:: Problem details ::
The whole listing, apart from its images, should be restated word for word.

----- Material for this exercise -----

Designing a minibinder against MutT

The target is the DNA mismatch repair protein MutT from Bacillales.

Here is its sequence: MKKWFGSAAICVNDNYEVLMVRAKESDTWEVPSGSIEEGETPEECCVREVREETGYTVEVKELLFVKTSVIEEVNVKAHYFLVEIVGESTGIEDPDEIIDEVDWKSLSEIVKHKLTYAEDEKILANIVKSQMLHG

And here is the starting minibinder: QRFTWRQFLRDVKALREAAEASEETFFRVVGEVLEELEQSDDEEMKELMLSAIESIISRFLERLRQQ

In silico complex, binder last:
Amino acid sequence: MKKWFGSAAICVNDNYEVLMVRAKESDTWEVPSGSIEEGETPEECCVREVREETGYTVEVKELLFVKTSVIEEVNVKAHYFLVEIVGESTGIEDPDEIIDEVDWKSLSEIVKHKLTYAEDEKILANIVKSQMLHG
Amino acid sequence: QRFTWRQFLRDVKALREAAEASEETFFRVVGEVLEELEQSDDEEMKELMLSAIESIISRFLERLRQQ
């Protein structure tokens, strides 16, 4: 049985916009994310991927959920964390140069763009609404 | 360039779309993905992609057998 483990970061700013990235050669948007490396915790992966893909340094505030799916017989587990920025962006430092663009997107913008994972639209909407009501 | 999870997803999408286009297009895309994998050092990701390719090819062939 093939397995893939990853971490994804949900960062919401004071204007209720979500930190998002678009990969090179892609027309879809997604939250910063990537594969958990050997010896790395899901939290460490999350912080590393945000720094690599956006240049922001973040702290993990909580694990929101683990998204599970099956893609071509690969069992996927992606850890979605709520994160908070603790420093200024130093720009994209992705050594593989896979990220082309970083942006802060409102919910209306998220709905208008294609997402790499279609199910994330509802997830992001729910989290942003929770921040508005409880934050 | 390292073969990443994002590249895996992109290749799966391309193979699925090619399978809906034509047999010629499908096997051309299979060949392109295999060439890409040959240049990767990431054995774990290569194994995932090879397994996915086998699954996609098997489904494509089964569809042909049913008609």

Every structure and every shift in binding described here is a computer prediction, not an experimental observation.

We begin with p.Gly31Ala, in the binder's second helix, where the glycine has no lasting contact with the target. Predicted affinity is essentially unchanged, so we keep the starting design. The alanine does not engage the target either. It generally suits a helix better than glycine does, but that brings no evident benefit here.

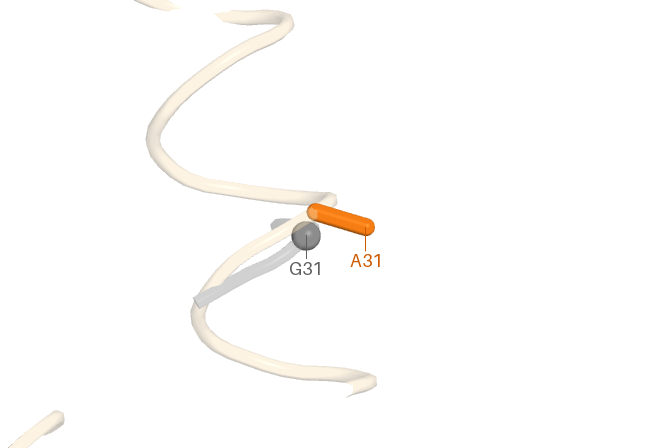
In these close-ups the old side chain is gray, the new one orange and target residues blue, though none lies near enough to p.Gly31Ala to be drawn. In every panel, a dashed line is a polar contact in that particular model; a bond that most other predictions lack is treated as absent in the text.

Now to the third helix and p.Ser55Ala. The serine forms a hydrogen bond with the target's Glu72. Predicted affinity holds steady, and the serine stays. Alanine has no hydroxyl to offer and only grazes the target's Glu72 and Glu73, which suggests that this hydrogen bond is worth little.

-----

:: Completed task ::
Designing a minibinder against MutT

The target is the DNA mismatch repair protein MutT from Bacillales.

Here is its sequence: MKKWFGSAAICVNDNYEVLMVRAKESDTWEVPSGSIEEGETPEECCVREVREETGYTVEVKELLFVKTSVIEEVNVKAHYFLVEIVGESTGIEDPDEIIDEVDWKSLSEIVKHKLTYAEDEKILANIVKSQMLHG

And here is the starting minibinder: QRFTWRQFLRDVKALREAAEASEETFFRVVGEVLEELEQSDDEEMKELMLSAIESIISRFLERLRQQ

In silico complex, binder last:
Amino acid sequence: MKKWFGSAAICVNDNYEVLMVRAKESDTWEVPSGSIEEGETPEECCVREVREETGYTVEVKELLFVKTSVIEEVNVKAHYFLVEIVGESTGIEDPDEIIDEVDWKSLSEIVKHKLTYAEDEKILANIVKSQMLHG
Amino acid sequence: QRFTWRQFLRDVKALREAAEASEETFFRVVGEVLEELEQSDDEEMKELMLSAIESIISRFLERLRQQ
């Protein structure tokens, strides 16, 4: 049985916009994310991927959920964390140069763009609404 | 360039779309993905992609057998 483990970061700013990235050669948007490396915790992966893909340094505030799916017989587990920025962006430092663009997107913008994972639209909407009501 | 999870997803999408286009297009895309994998050092990701390719090819062939 093939397995893939990853971490994804949900960062919401004071204007209720979500930190998002678009990969090179892609027309879809997604939250910063990537594969958990050997010896790395899901939290460490999350912080590393945000720094690599956006240049922001973040702290993990909580694990929101683990998204599970099956893609071509690969069992996927992606850890979605709520994160908070603790420093200024130093720009994209992705050594593989896979990220082309970083942006802060409102919910209306998220709905208008294609997402790499279609199910994330509802997830992001729910989290942003929770921040508005409880934050 | 390292073969990443994002590249895996992109290749799966391309193979699925090619399978809906034509047999010629499908096997051309299979060949392109295999060439890409040959240049990767990431054995774990290569194994995932090879397994996915086998699954996609098997489904494509089964569809042909049913008609």

Every structure and every shift in binding described here is a computer prediction, not an experimental observation.

We begin with p.Gly31Ala, in the binder's second helix, where the glycine has no lasting contact with the target. Predicted affinity is essentially unchanged, so we keep the starting design. The alanine does not engage the target either. It generally suits a helix better than glycine does, but that brings no evident benefit here.

In these close-ups the old side chain is gray, the new one orange and target residues blue, though none lies near enough to p.Gly31Ala to be drawn. In every panel, a dashed line is a polar contact in that particular model; a bond that most other predictions lack is treated as absent in the text.

Now to the third helix and p.Ser55Ala. The serine forms a hydrogen bond with the target's Glu72. Predicted affinity holds steady, and the serine stays. Alanine has no hydroxyl to offer and only grazes the target's Glu72 and Glu73, which suggests that this hydrogen bond is worth little.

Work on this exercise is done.